Marissa Yardley Clifford (born 1992) is an American writer, visual artist, and actress.

== Early life and education ==
Clifford was born in 1992 in Starkville, Mississippi. She attended UCLA, where she studied art history and digital humanities.

== Writing ==
Clifford began writing in 2006 for a local newspaper. Her work has appeared in publications including Vice and The Culture Trip. She has also contributed to Curbed and has appeared on local news programs discussing topics such as gentrification and the digital divide in MacArthur Park.

Clifford began working in screen-based storytelling through advertising, contributing to projects such as Apple’s Shot on iPhone campaign, including the Damien Chazelle–directed short film Vertical Cinema. She later wrote the feature-length screenplay Zana.

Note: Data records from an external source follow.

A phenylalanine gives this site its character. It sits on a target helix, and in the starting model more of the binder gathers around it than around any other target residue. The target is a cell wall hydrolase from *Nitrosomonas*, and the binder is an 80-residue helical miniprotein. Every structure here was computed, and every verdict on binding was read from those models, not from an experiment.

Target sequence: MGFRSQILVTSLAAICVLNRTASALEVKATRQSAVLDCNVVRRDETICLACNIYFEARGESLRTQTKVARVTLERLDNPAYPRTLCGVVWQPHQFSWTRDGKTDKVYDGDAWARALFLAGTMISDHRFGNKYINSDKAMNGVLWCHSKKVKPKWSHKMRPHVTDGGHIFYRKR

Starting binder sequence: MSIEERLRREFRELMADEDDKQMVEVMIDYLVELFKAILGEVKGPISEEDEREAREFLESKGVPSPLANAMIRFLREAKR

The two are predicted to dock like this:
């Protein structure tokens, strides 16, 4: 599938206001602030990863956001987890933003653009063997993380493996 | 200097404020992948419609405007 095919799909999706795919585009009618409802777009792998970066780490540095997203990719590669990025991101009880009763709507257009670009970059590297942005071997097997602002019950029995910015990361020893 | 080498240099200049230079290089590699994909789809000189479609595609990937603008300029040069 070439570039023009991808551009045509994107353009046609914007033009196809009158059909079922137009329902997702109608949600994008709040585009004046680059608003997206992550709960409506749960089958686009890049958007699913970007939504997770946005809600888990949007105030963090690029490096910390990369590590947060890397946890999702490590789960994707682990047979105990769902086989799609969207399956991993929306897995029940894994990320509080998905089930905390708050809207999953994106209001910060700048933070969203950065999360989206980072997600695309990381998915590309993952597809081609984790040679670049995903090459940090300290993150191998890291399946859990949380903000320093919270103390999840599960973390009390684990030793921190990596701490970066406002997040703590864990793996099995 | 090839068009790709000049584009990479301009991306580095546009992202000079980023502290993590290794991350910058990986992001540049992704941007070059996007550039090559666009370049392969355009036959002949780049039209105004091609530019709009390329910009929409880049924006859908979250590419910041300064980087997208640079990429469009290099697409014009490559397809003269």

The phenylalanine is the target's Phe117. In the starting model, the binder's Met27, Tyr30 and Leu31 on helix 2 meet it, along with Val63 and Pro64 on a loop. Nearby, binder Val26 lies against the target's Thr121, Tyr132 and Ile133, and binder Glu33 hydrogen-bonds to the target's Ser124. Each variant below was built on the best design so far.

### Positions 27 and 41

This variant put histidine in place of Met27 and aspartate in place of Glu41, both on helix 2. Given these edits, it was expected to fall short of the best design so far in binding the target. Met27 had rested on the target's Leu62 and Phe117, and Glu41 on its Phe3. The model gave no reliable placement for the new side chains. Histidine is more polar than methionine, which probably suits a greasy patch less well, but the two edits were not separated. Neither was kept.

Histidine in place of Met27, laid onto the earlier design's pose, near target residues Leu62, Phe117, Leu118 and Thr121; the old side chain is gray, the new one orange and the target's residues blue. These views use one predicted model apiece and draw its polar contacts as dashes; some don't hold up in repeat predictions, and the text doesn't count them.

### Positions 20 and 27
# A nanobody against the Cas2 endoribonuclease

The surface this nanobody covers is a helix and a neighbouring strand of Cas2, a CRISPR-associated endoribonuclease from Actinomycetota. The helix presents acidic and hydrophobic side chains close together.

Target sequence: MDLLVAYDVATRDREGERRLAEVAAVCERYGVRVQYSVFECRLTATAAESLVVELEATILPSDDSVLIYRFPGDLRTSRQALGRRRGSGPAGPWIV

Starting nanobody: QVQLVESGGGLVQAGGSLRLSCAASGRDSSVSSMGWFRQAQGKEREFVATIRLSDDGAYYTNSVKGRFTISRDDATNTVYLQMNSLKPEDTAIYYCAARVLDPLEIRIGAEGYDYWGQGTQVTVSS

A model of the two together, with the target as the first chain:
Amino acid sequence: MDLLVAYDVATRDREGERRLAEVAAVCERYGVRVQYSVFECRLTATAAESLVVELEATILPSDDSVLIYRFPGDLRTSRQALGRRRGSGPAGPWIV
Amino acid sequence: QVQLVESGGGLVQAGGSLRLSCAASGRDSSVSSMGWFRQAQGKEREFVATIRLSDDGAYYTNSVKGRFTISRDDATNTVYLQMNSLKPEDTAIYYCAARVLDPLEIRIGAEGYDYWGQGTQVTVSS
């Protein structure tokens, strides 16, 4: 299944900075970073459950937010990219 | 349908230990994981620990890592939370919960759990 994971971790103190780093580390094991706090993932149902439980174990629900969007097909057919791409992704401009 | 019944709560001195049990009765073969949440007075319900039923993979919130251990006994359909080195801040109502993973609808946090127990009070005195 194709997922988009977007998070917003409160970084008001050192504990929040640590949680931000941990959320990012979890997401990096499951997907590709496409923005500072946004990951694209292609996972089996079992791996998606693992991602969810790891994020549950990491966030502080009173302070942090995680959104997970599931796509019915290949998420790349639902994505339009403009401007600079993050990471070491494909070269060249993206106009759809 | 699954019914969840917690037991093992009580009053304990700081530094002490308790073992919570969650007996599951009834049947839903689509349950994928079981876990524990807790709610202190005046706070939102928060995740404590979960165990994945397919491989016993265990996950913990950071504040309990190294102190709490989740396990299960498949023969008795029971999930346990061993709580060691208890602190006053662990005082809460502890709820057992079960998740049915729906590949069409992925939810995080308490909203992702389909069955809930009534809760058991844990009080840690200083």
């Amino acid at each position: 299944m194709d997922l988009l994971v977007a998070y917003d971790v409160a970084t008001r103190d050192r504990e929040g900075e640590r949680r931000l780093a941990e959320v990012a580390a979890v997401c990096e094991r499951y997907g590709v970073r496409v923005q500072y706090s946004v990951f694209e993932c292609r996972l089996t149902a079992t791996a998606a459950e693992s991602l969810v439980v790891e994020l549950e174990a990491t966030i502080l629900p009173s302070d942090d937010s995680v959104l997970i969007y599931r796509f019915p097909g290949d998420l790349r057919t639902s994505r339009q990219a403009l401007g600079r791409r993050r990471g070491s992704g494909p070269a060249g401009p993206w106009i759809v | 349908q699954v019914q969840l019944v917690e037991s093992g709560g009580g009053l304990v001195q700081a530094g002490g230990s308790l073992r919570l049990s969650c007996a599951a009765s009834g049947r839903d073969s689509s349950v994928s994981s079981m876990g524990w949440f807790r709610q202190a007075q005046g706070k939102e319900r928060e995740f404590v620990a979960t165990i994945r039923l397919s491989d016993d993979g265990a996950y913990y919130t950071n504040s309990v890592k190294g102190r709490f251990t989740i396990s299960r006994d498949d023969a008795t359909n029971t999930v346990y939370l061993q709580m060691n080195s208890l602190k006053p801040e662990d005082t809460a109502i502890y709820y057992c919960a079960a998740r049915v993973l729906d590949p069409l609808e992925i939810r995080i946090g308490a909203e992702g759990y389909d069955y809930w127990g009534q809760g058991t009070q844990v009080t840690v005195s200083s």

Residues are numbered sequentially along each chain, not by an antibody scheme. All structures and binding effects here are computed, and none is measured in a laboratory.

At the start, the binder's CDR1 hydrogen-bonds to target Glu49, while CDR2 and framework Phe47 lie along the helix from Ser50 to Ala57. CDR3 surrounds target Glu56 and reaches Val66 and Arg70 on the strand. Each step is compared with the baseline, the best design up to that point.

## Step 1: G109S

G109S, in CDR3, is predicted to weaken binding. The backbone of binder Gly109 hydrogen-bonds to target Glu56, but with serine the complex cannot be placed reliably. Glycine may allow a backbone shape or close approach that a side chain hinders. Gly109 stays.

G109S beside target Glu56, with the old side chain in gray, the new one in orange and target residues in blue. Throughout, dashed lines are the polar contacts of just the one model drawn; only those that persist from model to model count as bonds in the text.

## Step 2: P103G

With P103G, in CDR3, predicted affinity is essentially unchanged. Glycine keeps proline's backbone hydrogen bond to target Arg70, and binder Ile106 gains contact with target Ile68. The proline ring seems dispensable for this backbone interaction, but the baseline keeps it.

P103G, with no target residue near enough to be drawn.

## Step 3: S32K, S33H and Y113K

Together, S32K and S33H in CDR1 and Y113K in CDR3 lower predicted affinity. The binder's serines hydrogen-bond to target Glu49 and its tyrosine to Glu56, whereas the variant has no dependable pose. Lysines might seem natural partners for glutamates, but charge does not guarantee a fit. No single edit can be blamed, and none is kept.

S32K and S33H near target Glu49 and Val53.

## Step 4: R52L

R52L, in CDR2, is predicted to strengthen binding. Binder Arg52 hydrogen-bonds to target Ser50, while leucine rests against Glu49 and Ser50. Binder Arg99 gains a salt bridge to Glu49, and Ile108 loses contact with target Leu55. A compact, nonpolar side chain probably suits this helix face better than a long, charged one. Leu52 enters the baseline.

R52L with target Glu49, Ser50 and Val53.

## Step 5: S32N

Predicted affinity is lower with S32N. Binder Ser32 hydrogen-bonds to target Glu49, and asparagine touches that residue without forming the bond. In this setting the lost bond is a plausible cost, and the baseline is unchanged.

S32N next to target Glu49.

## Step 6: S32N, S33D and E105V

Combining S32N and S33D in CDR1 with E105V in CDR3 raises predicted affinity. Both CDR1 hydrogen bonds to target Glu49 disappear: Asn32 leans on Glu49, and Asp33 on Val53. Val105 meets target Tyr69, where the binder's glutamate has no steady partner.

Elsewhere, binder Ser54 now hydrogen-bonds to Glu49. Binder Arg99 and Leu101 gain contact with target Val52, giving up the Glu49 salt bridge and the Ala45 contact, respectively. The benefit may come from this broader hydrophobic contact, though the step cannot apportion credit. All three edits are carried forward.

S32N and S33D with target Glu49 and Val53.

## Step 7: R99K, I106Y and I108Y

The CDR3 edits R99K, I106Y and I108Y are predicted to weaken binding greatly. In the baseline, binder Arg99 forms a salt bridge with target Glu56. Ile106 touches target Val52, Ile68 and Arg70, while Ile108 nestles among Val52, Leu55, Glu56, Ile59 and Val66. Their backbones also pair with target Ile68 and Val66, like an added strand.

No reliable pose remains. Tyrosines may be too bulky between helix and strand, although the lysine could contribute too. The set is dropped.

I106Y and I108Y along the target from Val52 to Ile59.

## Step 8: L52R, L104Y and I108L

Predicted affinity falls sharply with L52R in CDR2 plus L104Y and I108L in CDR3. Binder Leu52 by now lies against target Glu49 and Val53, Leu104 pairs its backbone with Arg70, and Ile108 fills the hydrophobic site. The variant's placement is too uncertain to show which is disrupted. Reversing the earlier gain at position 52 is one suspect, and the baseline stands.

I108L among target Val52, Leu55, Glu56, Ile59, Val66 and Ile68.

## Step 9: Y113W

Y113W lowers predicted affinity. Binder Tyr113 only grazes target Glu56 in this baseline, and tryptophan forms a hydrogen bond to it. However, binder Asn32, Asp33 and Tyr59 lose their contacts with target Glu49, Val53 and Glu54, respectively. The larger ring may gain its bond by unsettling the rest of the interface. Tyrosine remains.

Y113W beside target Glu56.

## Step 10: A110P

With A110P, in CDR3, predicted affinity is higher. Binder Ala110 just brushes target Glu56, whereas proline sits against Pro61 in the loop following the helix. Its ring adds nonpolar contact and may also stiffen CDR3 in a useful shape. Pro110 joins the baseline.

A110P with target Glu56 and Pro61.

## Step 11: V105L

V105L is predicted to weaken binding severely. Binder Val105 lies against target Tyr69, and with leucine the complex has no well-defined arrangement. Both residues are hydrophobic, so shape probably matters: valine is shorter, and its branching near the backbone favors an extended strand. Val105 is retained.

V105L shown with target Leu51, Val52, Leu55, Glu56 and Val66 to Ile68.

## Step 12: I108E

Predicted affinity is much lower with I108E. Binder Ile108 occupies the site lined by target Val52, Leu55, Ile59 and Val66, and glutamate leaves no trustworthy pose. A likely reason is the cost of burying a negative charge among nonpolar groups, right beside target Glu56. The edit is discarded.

In addition to journalism, Clifford has worked with advertising agencies including Media Arts Lab, 72andSunny, and R/GA. She has contributed to advertising campaigns in collaboration with artists and directors including Damien Chazelle, FKA twigs, and Megadeth. A campaign for Megadeth titled Nature Is Metal was nominated for the Primetime Emmy Award for Outstanding Commercial in 2019.

== Acting ==
Clifford has also worked as an actress in film and television productions. She appeared in the short film Tryouts, which was nominated for a College Television Award.

== Visual art ==
After graduating from UCLA, Clifford joined the Getty Research Institute's Digital Art History team, where she worked as a project manager on the Getty Scholars' Workspace. Her work focuses on the relationship between art, technology, and culture, using media such as video, projection, and painting.

Her collaborative project DH4, created with Victoria Wells, was exhibited at the Getty Center. Her projection work has also been shown at the Hammer Museum and in live performances.